Exercise prompt —
Where a line of the material includes the string "ribonuclease", copy that line.

━━━━━━━━━━━━━━━━━━━━

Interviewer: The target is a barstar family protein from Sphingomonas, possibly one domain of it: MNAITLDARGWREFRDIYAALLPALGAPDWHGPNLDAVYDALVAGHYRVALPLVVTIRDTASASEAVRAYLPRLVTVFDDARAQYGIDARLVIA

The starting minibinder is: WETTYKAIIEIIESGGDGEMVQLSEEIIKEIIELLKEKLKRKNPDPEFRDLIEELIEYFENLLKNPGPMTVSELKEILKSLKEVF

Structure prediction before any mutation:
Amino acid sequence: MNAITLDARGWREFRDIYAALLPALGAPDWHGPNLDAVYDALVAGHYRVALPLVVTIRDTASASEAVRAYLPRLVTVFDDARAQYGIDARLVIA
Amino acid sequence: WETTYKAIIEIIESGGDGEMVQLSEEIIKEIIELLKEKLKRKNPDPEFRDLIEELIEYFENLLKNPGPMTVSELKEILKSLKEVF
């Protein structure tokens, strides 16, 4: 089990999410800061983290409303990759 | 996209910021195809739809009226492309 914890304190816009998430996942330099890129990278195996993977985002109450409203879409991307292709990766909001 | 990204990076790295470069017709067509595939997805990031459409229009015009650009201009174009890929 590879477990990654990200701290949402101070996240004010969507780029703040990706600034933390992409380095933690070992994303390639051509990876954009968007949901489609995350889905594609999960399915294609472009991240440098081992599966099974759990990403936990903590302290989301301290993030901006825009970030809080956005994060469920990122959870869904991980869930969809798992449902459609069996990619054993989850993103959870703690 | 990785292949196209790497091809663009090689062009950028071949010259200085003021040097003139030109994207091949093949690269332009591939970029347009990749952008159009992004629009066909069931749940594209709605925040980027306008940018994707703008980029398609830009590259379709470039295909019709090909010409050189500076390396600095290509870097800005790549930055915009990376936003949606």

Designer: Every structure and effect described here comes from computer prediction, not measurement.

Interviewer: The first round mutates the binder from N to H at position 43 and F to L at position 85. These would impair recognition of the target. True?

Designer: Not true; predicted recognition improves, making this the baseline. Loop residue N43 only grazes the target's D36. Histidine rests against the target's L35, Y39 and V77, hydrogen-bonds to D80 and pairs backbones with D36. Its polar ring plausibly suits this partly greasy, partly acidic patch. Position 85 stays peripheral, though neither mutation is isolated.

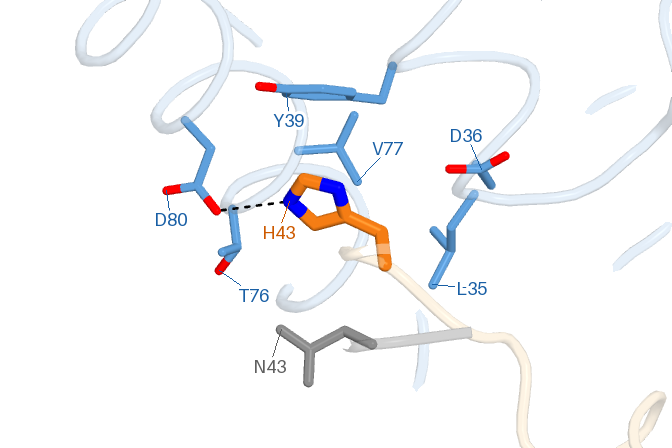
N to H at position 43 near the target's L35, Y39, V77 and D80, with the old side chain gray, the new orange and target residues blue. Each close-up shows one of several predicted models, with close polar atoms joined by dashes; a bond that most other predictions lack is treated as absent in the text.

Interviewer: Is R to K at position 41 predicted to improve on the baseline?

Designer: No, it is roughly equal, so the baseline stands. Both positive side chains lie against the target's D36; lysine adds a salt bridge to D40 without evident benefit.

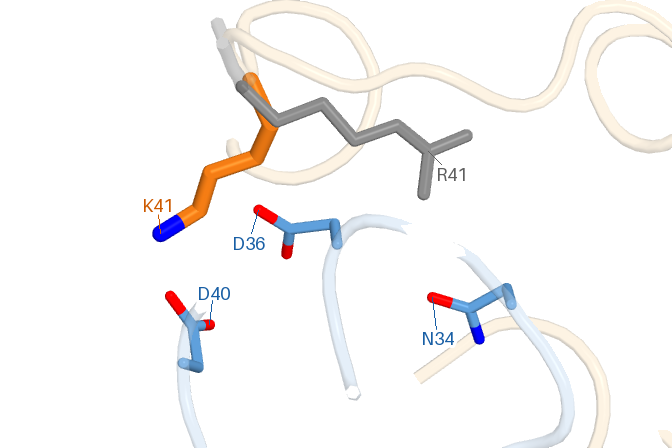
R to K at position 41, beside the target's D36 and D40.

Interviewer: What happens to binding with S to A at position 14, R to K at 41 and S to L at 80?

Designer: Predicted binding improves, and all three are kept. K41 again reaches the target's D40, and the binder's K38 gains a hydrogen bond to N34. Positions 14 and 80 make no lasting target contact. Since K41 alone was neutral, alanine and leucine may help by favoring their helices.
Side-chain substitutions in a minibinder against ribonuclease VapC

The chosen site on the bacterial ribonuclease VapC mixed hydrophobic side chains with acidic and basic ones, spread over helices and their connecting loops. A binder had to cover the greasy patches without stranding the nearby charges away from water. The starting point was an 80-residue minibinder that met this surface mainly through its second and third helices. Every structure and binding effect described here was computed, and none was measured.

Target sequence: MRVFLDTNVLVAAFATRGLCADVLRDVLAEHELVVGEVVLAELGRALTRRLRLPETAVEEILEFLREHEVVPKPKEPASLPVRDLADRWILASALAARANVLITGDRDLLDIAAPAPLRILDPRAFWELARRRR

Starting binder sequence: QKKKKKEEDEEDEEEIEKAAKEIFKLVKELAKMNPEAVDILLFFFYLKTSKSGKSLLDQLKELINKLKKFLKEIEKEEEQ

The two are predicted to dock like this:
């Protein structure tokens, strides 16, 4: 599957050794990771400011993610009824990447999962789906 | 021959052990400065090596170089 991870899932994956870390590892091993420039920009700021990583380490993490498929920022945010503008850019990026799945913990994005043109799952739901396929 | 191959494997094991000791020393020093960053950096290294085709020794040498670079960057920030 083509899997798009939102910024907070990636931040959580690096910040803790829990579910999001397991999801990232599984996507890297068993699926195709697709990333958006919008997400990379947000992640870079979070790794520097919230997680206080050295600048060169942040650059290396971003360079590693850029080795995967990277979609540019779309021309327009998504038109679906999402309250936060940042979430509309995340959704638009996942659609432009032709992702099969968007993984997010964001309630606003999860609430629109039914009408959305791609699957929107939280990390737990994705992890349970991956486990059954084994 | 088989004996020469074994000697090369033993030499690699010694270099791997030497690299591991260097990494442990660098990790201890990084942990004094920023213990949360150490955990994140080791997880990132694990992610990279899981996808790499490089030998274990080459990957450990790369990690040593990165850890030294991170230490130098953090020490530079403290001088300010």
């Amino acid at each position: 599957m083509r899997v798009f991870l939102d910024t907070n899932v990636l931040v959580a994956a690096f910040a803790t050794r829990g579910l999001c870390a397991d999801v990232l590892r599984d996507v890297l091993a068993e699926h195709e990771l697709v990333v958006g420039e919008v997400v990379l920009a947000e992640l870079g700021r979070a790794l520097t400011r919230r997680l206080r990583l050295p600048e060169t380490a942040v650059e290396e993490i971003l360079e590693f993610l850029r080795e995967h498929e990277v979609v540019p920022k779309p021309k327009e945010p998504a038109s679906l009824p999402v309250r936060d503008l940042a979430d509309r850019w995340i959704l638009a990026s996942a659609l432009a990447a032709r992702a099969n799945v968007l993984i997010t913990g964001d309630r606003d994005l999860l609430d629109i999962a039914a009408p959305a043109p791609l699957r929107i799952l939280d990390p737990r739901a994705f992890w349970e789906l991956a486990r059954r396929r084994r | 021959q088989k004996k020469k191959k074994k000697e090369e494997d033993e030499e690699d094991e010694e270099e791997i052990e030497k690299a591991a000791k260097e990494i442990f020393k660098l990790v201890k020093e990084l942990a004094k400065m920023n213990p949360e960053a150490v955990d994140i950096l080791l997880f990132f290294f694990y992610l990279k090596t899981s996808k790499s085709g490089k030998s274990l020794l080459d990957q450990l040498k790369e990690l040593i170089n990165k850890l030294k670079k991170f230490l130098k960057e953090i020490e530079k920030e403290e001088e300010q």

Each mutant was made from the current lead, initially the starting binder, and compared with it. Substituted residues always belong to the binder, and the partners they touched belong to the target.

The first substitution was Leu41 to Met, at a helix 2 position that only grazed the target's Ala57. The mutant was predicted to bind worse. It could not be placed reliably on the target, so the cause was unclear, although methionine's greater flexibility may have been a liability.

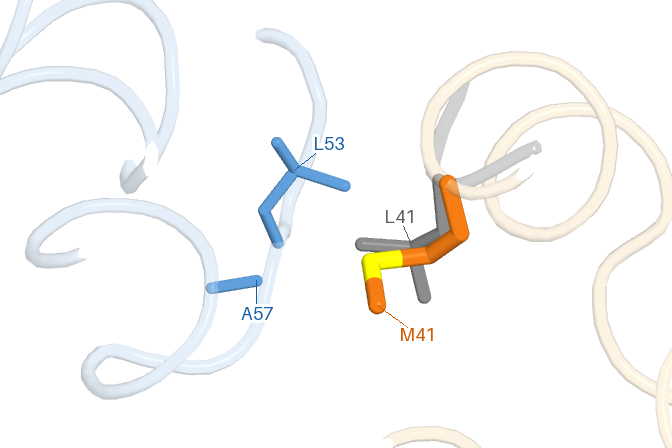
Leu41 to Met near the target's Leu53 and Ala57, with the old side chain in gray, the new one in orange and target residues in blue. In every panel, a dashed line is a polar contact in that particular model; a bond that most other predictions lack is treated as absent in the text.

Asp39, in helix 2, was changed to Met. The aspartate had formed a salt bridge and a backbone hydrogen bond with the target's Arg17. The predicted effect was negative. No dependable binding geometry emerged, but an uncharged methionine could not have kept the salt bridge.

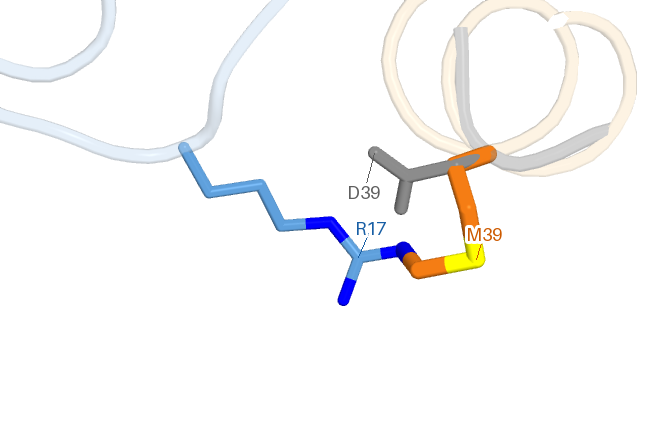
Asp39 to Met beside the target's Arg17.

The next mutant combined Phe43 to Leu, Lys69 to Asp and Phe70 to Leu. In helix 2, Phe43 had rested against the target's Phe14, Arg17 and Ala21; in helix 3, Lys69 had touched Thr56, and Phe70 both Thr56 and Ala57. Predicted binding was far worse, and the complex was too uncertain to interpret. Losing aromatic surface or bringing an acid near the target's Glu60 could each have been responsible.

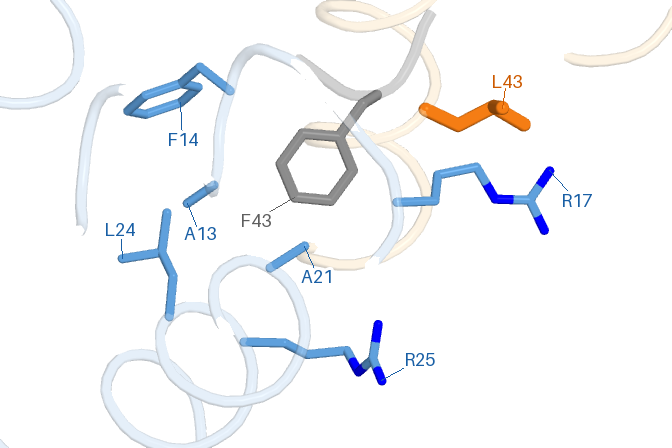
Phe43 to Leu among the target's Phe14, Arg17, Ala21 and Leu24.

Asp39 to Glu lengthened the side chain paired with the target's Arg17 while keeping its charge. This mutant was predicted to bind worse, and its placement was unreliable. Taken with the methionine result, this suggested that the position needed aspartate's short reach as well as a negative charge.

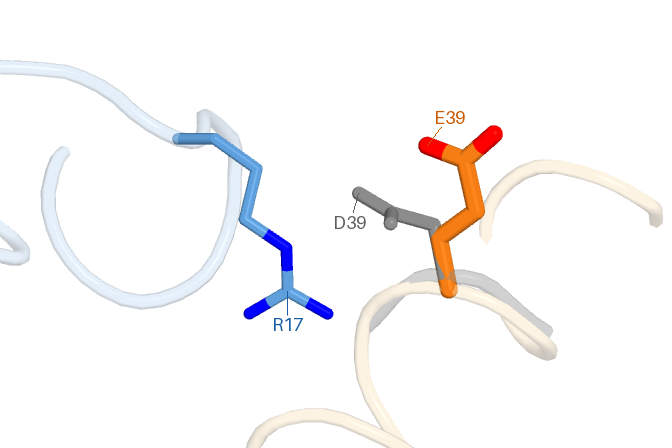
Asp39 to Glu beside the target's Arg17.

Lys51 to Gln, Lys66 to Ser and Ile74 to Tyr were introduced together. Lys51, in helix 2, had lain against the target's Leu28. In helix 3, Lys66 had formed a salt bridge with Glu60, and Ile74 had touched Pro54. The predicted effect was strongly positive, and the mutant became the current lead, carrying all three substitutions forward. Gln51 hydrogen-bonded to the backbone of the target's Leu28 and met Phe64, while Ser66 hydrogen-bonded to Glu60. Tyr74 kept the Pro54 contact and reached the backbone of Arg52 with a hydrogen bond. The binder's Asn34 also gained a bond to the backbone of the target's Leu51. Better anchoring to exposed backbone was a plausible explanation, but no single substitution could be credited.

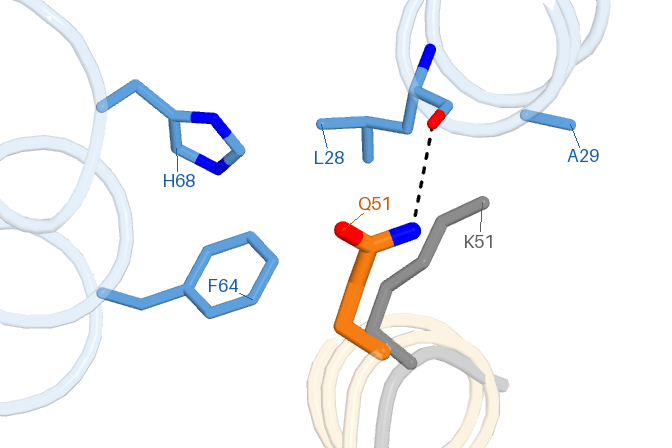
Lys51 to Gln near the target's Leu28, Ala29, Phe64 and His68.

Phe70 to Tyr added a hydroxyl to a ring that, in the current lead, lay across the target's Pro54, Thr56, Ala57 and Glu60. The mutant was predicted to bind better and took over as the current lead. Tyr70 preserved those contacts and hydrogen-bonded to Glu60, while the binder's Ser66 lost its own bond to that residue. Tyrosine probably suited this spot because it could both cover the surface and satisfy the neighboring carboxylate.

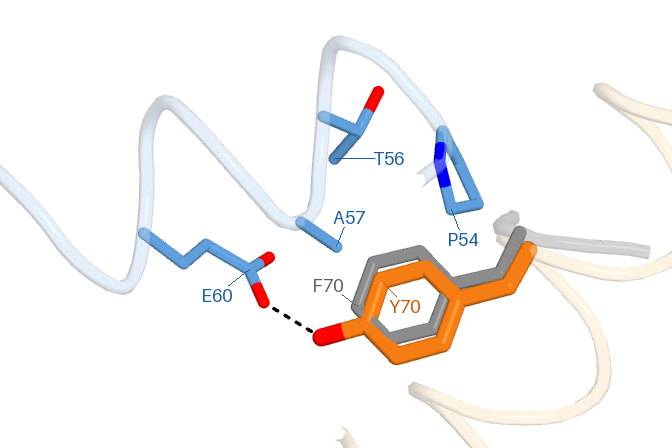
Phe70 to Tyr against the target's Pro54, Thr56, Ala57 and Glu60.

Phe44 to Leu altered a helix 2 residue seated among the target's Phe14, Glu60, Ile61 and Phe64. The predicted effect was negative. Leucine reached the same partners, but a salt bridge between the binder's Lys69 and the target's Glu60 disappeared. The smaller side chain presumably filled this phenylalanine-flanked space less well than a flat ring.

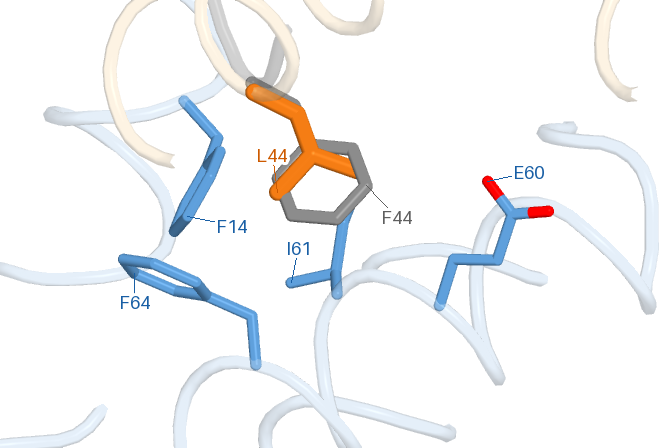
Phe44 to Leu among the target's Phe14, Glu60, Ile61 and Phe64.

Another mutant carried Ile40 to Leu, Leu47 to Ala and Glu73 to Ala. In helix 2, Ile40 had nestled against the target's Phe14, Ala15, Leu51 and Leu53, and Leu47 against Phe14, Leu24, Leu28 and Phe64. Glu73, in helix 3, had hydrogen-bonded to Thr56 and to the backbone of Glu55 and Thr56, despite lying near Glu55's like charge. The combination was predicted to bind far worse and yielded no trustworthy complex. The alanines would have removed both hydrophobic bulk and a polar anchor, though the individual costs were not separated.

━━━━━━━━━━━━━━━━━━━━

Solved problem —
Side-chain substitutions in a minibinder against ribonuclease VapC
The chosen site on the bacterial ribonuclease VapC mixed hydrophobic side chains with acidic and basic ones, spread over helices and their connecting loops. A binder had to cover the greasy patches without stranding the nearby charges away from water. The starting point was an 80-residue minibinder that met this surface mainly through its second and third helices. Every structure and binding effect described here was computed, and none was measured.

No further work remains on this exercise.